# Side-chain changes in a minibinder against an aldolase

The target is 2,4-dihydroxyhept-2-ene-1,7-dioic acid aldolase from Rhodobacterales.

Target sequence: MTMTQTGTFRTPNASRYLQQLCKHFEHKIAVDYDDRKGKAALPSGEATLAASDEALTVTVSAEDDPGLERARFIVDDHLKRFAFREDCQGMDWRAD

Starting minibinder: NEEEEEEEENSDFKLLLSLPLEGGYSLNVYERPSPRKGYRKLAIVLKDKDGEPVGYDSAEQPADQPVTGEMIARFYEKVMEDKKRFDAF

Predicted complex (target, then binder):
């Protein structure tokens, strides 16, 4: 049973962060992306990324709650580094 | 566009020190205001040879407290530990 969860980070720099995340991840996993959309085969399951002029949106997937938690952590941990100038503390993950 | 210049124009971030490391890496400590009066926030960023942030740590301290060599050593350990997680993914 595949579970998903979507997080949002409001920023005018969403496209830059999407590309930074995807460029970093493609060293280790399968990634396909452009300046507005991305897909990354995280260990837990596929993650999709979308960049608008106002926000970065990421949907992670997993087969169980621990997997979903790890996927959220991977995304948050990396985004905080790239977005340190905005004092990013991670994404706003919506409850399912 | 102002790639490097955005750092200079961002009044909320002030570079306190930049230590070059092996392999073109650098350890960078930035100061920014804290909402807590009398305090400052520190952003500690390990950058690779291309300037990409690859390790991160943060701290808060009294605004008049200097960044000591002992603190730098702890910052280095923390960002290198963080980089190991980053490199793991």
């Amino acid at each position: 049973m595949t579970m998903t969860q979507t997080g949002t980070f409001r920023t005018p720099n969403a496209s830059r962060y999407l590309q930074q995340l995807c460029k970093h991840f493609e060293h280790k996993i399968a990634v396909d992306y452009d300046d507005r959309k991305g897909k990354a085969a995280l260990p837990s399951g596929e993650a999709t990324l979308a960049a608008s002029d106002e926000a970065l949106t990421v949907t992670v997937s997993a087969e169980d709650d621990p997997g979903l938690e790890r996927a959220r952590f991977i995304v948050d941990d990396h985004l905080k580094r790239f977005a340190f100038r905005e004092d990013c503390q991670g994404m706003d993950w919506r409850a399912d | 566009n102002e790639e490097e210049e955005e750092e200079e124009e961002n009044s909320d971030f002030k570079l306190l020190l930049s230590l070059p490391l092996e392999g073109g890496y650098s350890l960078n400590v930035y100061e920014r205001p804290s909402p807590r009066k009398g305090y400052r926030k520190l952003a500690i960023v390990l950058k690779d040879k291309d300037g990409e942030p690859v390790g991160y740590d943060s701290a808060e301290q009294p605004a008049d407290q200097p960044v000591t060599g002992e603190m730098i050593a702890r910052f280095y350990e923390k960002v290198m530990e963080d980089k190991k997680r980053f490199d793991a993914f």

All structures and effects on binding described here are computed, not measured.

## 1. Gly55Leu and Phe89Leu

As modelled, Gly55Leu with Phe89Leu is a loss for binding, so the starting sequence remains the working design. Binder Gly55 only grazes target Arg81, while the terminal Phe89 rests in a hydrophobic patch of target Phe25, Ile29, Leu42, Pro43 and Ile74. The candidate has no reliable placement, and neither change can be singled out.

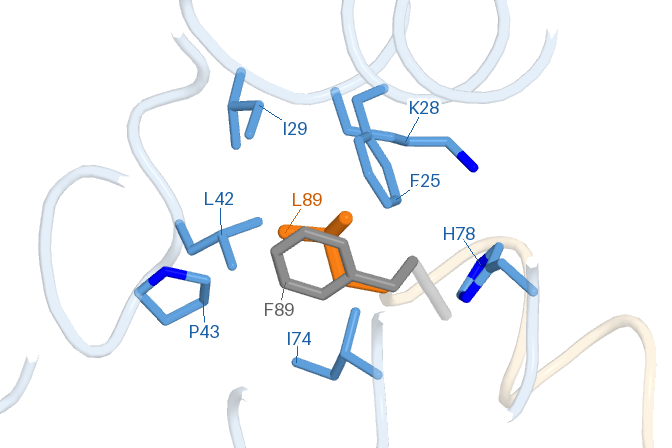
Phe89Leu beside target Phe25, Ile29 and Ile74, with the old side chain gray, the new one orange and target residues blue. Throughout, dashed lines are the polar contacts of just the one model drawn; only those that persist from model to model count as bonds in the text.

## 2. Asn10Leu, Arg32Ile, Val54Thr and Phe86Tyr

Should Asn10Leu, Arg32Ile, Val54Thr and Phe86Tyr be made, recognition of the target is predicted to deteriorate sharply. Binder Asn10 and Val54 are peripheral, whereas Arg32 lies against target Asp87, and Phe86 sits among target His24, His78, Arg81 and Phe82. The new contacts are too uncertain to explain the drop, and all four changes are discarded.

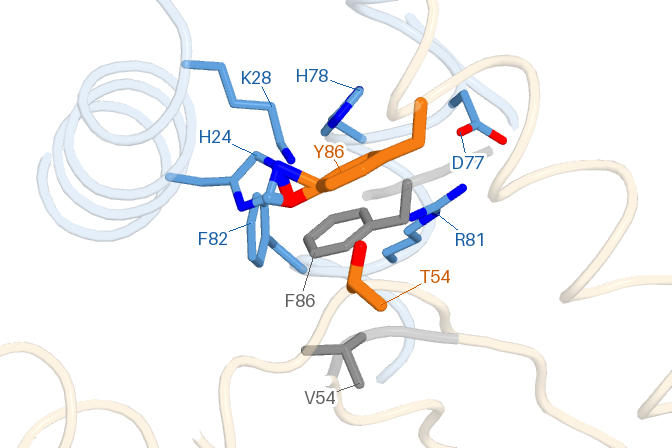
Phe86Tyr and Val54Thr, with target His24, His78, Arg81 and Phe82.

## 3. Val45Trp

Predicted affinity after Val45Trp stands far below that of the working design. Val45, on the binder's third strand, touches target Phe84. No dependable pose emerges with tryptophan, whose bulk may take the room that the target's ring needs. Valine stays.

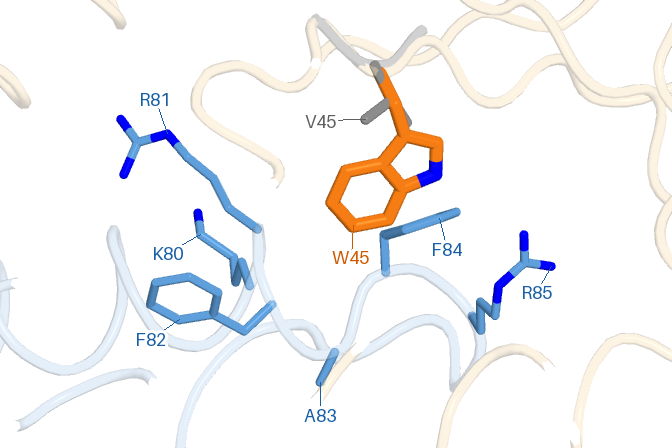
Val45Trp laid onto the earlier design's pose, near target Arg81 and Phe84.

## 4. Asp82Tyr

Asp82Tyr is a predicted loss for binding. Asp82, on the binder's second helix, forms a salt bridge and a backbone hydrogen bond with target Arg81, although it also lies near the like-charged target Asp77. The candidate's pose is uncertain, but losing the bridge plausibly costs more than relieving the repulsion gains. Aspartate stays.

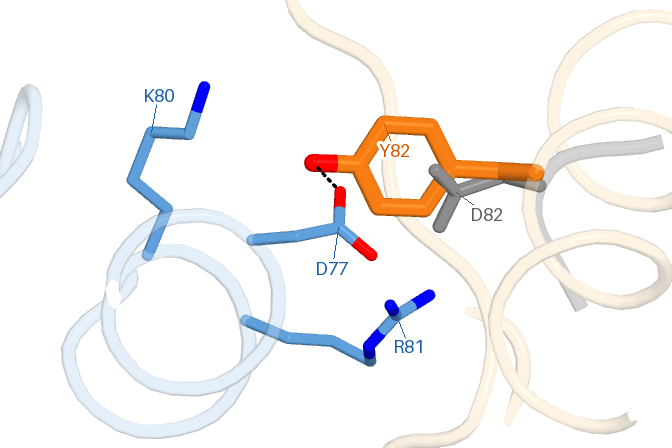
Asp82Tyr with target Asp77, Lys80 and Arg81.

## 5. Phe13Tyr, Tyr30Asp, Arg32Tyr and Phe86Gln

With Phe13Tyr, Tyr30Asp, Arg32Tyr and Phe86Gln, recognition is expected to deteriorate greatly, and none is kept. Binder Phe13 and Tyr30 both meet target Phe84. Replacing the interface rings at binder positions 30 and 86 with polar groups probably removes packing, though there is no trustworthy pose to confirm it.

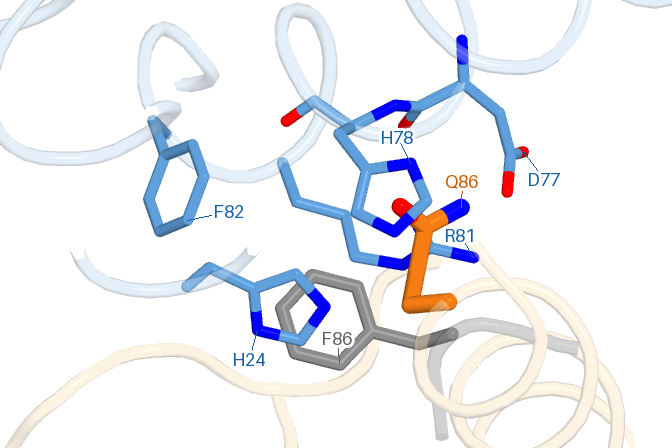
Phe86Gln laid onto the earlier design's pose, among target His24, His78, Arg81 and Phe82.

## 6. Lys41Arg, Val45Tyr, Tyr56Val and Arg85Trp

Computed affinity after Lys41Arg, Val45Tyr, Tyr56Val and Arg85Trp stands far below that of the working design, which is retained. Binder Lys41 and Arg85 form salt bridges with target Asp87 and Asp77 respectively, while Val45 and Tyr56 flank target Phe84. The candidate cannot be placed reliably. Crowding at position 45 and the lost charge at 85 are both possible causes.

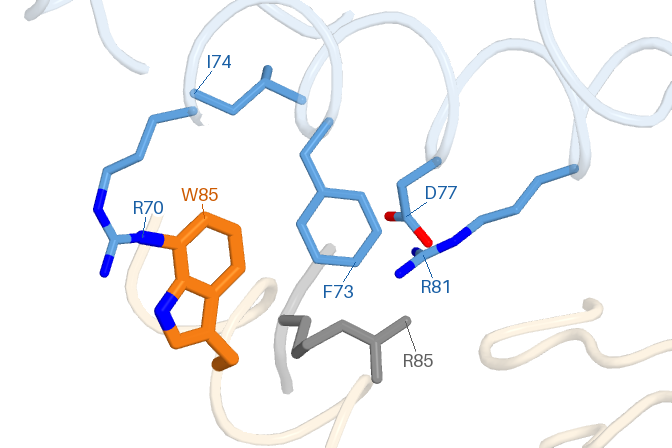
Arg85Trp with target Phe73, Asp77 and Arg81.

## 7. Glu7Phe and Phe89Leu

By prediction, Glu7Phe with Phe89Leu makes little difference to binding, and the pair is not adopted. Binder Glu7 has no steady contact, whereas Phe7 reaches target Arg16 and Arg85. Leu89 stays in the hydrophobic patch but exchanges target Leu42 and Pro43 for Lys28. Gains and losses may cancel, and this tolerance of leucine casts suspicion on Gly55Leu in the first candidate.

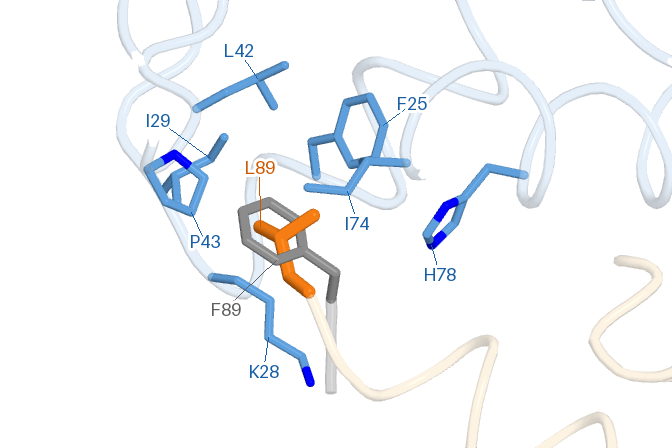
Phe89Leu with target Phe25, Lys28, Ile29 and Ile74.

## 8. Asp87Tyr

####

## Problem
Every entry should be repeated verbatim, with the pictures left out.

## Response to this task
# Side-chain changes in a minibinder against an aldolase

The target is 2,4-dihydroxyhept-2-ene-1,7-dioic acid aldolase from Rhodobacterales.

Target sequence: MTMTQTGTFRTPNASRYLQQLCKHFEHKIAVDYDDRKGKAALPSGEATLAASDEALTVTVSAEDDPGLERARFIVDDHLKRFAFREDCQGMDWRAD

Starting minibinder: NEEEEEEEENSDFKLLLSLPLEGGYSLNVYERPSPRKGYRKLAIVLKDKDGEPVGYDSAEQPADQPVTGEMIARFYEKVMEDKKRFDAF

Predicted complex (target, then binder):
């Protein structure tokens, strides 16, 4: 049973962060992306990324709650580094 | 566009020190205001040879407290530990 969860980070720099995340991840996993959309085969399951002029949106997937938690952590941990100038503390993950 | 210049124009971030490391890496400590009066926030960023942030740590301290060599050593350990997680993914 595949579970998903979507997080949002409001920023005018969403496209830059999407590309930074995807460029970093493609060293280790399968990634396909452009300046507005991305897909990354995280260990837990596929993650999709979308960049608008106002926000970065990421949907992670997993087969169980621990997997979903790890996927959220991977995304948050990396985004905080790239977005340190905005004092990013991670994404706003919506409850399912 | 102002790639490097955005750092200079961002009044909320002030570079306190930049230590070059092996392999073109650098350890960078930035100061920014804290909402807590009398305090400052520190952003500690390990950058690779291309300037990409690859390790991160943060701290808060009294605004008049200097960044000591002992603190730098702890910052280095923390960002290198963080980089190991980053490199793991």
């Amino acid at each position: 049973m595949t579970m998903t969860q979507t997080g949002t980070f409001r920023t005018p720099n969403a496209s830059r962060y999407l590309q930074q995340l995807c460029k970093h991840f493609e060293h280790k996993i399968a990634v396909d992306y452009d300046d507005r959309k991305g897909k990354a085969a995280l260990p837990s399951g596929e993650a999709t990324l979308a960049a608008s002029d106002e926000a970065l949106t990421v949907t992670v997937s997993a087969e169980d709650d621990p997997g979903l938690e790890r996927a959220r952590f991977i995304v948050d941990d990396h985004l905080k580094r790239f977005a340190f100038r905005e004092d990013c503390q991670g994404m706003d993950w919506r409850a399912d | 566009n102002e790639e490097e210049e955005e750092e200079e124009e961002n009044s909320d971030f002030k570079l306190l020190l930049s230590l070059p490391l092996e392999g073109g890496y650098s350890l960078n400590v930035y100061e920014r205001p804290s909402p807590r009066k009398g305090y400052r926030k520190l952003a500690i960023v390990l950058k690779d040879k291309d300037g990409e942030p690859v390790g991160y740590d943060s701290a808060e301290q009294p605004a008049d407290q200097p960044v000591t060599g002992e603190m730098i050593a702890r910052f280095y350990e923390k960002v290198m530990e963080d980089k190991k997680r980053f490199d793991a993914f």

All structures and effects on binding described here are computed, not measured.

## 1. Gly55Leu and Phe89Leu

As modelled, Gly55Leu with Phe89Leu is a loss for binding, so the starting sequence remains the working design. Binder Gly55 only grazes target Arg81, while the terminal Phe89 rests in a hydrophobic patch of target Phe25, Ile29, Leu42, Pro43 and Ile74. The candidate has no reliable placement, and neither change can be singled out.

Phe89Leu beside target Phe25, Ile29 and Ile74, with the old side chain gray, the new one orange and target residues blue. Throughout, dashed lines are the polar contacts of just the one model drawn; only those that persist from model to model count as bonds in the text.

## 2. Asn10Leu, Arg32Ile, Val54Thr and Phe86Tyr

Should Asn10Leu, Arg32Ile, Val54Thr and Phe86Tyr be made, recognition of the target is predicted to deteriorate sharply. Binder Asn10 and Val54 are peripheral, whereas Arg32 lies against target Asp87, and Phe86 sits among target His24, His78, Arg81 and Phe82. The new contacts are too uncertain to explain the drop, and all four changes are discarded.

Phe86Tyr and Val54Thr, with target His24, His78, Arg81 and Phe82.

## 3. Val45Trp

Predicted affinity after Val45Trp stands far below that of the working design. Val45, on the binder's third strand, touches target Phe84. No dependable pose emerges with tryptophan, whose bulk may take the room that the target's ring needs. Valine stays.

Val45Trp laid onto the earlier design's pose, near target Arg81 and Phe84.

## 4. Asp82Tyr

Asp82Tyr is a predicted loss for binding. Asp82, on the binder's second helix, forms a salt bridge and a backbone hydrogen bond with target Arg81, although it also lies near the like-charged target Asp77. The candidate's pose is uncertain, but losing the bridge plausibly costs more than relieving the repulsion gains. Aspartate stays.

Asp82Tyr with target Asp77, Lys80 and Arg81.

## 5. Phe13Tyr, Tyr30Asp, Arg32Tyr and Phe86Gln

With Phe13Tyr, Tyr30Asp, Arg32Tyr and Phe86Gln, recognition is expected to deteriorate greatly, and none is kept. Binder Phe13 and Tyr30 both meet target Phe84. Replacing the interface rings at binder positions 30 and 86 with polar groups probably removes packing, though there is no trustworthy pose to confirm it.

Phe86Gln laid onto the earlier design's pose, among target His24, His78, Arg81 and Phe82.

## 6. Lys41Arg, Val45Tyr, Tyr56Val and Arg85Trp

Computed affinity after Lys41Arg, Val45Tyr, Tyr56Val and Arg85Trp stands far below that of the working design, which is retained. Binder Lys41 and Arg85 form salt bridges with target Asp87 and Asp77 respectively, while Val45 and Tyr56 flank target Phe84. The candidate cannot be placed reliably. Crowding at position 45 and the lost charge at 85 are both possible causes.

Arg85Trp with target Phe73, Asp77 and Arg81.

## 7. Glu7Phe and Phe89Leu

By prediction, Glu7Phe with Phe89Leu makes little difference to binding, and the pair is not adopted. Binder Glu7 has no steady contact, whereas Phe7 reaches target Arg16 and Arg85. Leu89 stays in the hydrophobic patch but exchanges target Leu42 and Pro43 for Lys28. Gains and losses may cancel, and this tolerance of leucine casts suspicion on Gly55Leu in the first candidate.

Phe89Leu with target Phe25, Lys28, Ile29 and Ile74.

## 8. Asp87Tyr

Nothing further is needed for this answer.